Records shown —
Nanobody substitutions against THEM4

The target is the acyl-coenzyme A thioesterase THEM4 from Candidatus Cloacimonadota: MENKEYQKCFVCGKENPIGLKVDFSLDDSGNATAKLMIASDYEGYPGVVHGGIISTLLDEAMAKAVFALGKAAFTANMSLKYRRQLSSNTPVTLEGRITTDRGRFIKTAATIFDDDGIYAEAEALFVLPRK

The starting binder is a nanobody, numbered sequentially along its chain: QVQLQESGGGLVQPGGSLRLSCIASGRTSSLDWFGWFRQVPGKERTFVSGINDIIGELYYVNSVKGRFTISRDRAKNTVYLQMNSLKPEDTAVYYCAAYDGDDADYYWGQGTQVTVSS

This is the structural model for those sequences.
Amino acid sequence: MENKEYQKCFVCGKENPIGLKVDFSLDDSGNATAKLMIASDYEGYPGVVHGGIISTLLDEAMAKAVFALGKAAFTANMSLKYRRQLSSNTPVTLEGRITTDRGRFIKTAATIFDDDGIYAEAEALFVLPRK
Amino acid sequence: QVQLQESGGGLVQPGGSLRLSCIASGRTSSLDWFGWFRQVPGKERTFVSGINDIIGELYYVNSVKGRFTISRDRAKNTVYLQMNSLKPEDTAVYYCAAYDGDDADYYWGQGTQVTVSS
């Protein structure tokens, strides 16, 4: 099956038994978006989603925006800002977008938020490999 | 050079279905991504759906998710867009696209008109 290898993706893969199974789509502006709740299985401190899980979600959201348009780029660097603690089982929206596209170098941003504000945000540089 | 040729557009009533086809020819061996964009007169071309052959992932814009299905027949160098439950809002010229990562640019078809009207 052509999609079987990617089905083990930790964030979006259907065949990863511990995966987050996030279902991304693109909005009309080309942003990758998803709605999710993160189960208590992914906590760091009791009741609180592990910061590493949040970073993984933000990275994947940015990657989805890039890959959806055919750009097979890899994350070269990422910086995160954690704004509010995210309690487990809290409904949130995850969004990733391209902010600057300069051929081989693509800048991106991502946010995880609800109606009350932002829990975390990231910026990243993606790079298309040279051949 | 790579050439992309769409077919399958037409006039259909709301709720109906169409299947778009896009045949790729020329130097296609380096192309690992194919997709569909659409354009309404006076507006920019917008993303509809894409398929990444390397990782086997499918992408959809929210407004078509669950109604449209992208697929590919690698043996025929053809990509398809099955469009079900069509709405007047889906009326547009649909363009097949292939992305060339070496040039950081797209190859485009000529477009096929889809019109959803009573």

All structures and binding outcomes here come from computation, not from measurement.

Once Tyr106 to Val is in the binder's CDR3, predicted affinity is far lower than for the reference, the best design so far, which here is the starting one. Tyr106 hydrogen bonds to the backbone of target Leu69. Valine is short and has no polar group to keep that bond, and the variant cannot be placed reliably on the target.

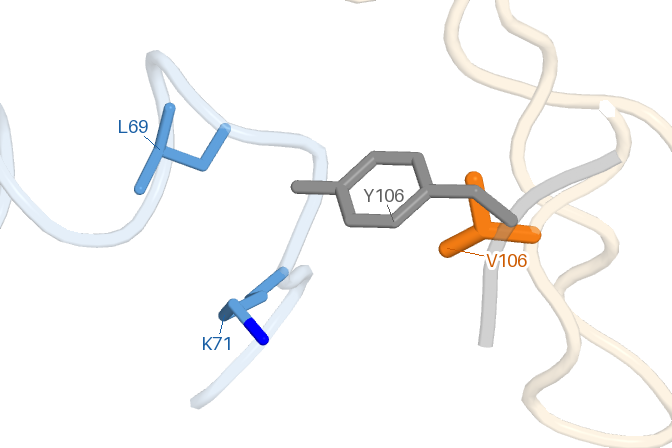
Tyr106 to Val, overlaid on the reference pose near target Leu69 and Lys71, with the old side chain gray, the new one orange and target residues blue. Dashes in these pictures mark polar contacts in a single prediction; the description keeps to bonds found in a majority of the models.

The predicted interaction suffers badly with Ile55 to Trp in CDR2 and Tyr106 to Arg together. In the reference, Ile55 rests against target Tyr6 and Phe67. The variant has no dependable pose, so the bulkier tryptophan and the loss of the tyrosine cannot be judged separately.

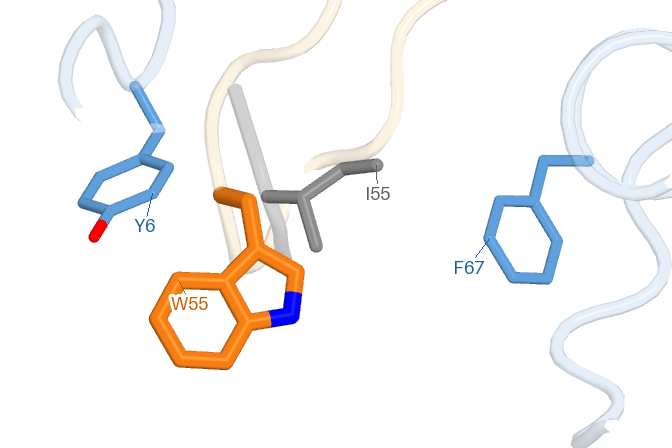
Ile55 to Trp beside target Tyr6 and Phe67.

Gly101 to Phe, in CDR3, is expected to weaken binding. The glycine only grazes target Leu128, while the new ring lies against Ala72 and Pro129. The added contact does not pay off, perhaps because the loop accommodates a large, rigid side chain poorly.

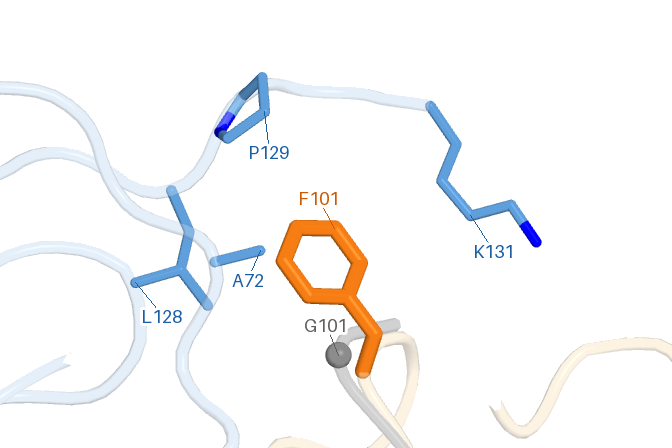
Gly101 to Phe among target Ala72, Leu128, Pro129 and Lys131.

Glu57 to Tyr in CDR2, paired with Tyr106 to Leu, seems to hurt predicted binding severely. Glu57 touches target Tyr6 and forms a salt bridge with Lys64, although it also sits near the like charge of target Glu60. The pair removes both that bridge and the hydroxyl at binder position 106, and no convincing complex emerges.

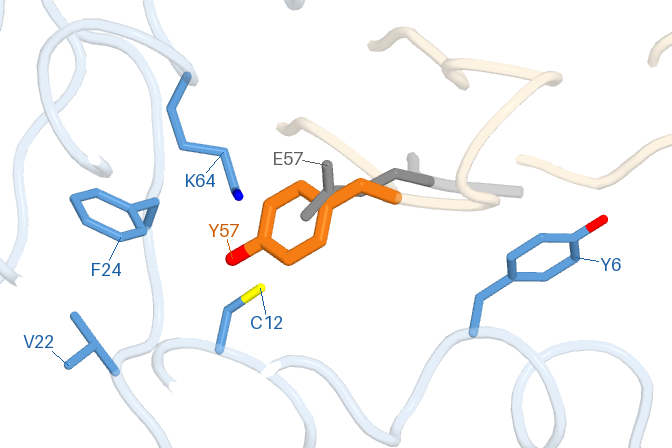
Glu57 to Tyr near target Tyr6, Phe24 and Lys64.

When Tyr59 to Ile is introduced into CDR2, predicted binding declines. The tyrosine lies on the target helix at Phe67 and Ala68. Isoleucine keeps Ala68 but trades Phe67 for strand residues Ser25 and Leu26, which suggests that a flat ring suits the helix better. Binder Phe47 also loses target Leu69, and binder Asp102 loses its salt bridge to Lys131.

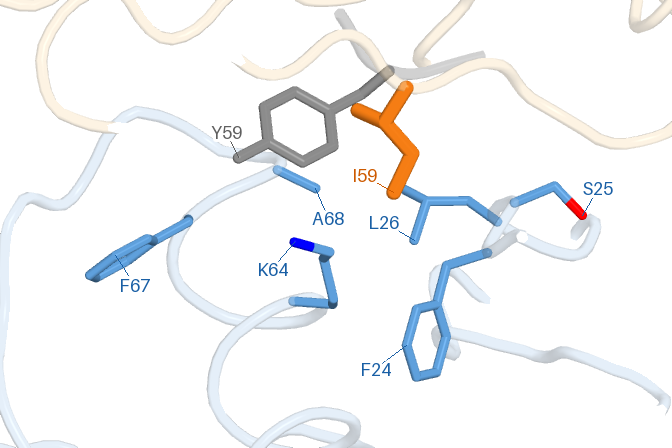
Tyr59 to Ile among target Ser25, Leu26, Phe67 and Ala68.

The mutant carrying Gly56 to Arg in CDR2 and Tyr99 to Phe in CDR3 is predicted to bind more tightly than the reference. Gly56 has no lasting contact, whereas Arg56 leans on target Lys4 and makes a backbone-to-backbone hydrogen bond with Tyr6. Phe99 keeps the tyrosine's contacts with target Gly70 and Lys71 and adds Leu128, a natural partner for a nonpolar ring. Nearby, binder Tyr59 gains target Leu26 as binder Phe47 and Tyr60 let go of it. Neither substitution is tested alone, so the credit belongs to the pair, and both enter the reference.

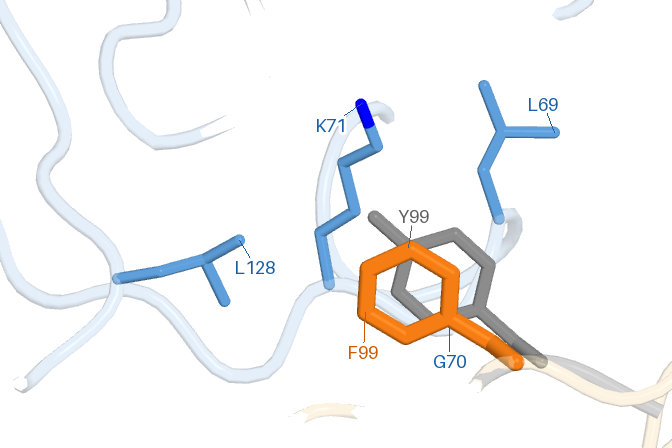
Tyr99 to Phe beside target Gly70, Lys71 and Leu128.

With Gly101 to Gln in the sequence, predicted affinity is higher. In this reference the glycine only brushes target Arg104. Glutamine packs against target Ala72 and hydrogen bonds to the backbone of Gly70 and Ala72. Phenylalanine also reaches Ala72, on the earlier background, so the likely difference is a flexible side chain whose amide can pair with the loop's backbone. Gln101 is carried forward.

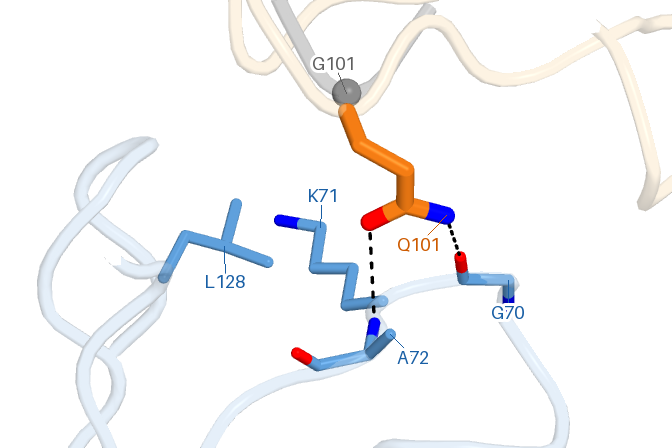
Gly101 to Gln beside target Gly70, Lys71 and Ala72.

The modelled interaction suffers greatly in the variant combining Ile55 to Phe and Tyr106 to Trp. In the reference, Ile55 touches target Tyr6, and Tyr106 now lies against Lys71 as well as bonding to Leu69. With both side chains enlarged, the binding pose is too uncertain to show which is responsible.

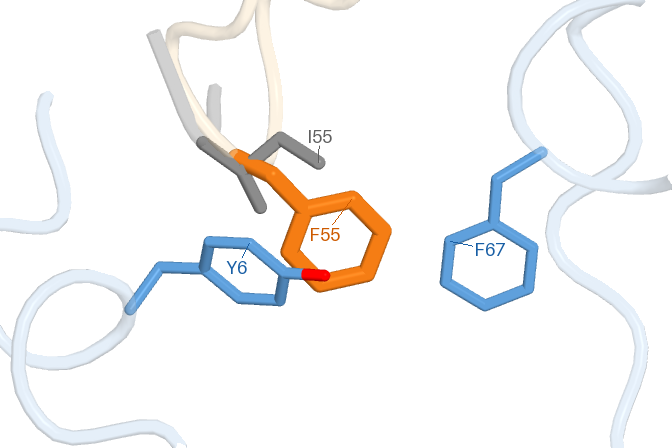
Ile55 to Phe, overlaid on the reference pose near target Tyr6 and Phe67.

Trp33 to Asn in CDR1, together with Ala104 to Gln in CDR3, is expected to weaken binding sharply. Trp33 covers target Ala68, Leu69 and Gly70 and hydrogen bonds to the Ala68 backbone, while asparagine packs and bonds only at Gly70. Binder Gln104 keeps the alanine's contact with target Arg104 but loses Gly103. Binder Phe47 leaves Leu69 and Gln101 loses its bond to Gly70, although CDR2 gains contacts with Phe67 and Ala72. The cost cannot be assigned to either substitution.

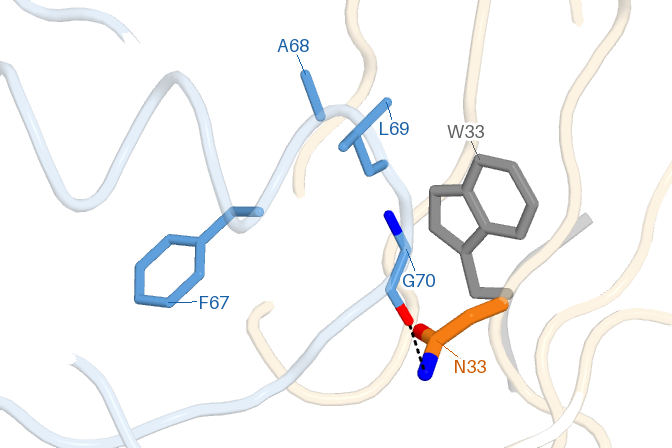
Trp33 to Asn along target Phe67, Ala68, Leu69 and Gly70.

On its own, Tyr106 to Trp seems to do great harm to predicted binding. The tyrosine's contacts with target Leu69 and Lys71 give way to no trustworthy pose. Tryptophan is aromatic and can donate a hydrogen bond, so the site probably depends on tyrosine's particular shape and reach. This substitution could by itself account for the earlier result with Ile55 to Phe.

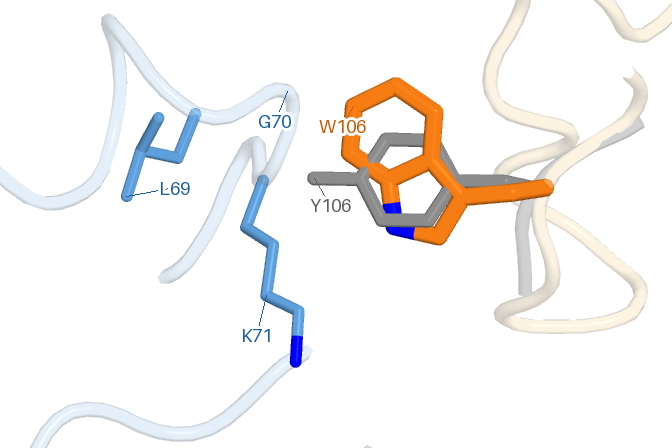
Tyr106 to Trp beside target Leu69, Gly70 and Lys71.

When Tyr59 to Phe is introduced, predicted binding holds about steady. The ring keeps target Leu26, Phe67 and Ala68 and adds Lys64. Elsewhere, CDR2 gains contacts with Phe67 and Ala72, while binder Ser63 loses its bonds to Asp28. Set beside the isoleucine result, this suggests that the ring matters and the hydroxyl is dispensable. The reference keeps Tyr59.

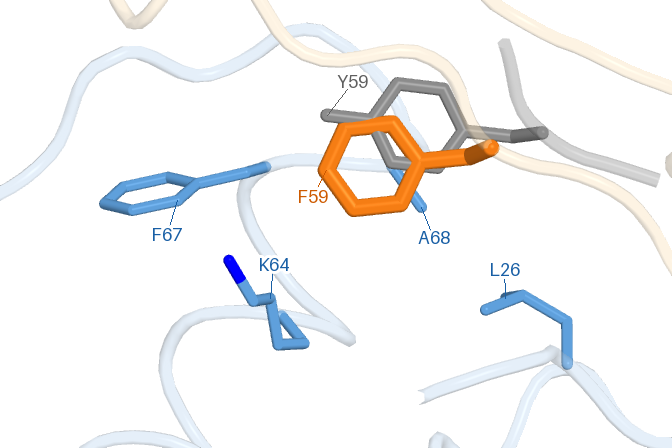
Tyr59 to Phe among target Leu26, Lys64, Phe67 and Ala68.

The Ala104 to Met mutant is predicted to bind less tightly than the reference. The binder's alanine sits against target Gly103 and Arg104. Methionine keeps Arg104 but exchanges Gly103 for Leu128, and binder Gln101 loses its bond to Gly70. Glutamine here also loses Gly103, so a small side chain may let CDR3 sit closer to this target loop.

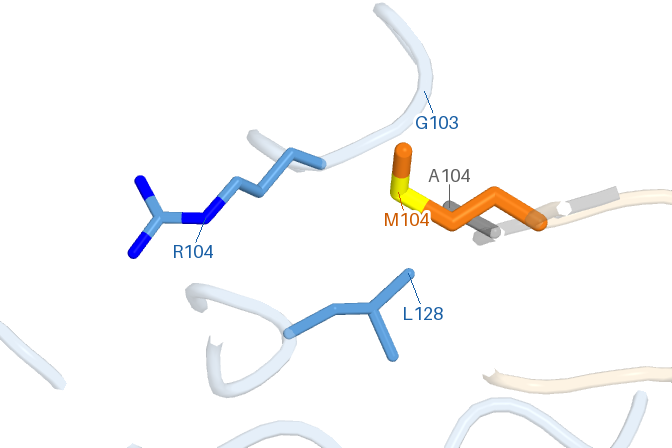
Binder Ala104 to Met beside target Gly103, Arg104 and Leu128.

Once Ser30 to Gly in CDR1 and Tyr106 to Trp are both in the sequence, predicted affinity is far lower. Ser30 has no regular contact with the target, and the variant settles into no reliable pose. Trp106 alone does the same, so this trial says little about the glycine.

Task item — Whenever the word "introduced" shows up in a line of the entries above, copy that line.

Result of this task —
When Tyr59 to Ile is introduced into CDR2, predicted binding declines. The tyrosine lies on the target helix at Phe67 and Ala68. Isoleucine keeps Ala68 but trades Phe67 for strand residues Ser25 and Leu26, which suggests that a flat ring suits the helix better. Binder Phe47 also loses target Leu69, and binder Asp102 loses its salt bridge to Lys131.
When Tyr59 to Phe is introduced, predicted binding holds about steady. The ring keeps target Leu26, Phe67 and Ala68 and adds Lys64. Elsewhere, CDR2 gains contacts with Phe67 and Ala72, while binder Ser63 loses its bonds to Asp28. Set beside the isoleucine result, this suggests that the ring matters and the hydroxyl is dispensable. The reference keeps Tyr59.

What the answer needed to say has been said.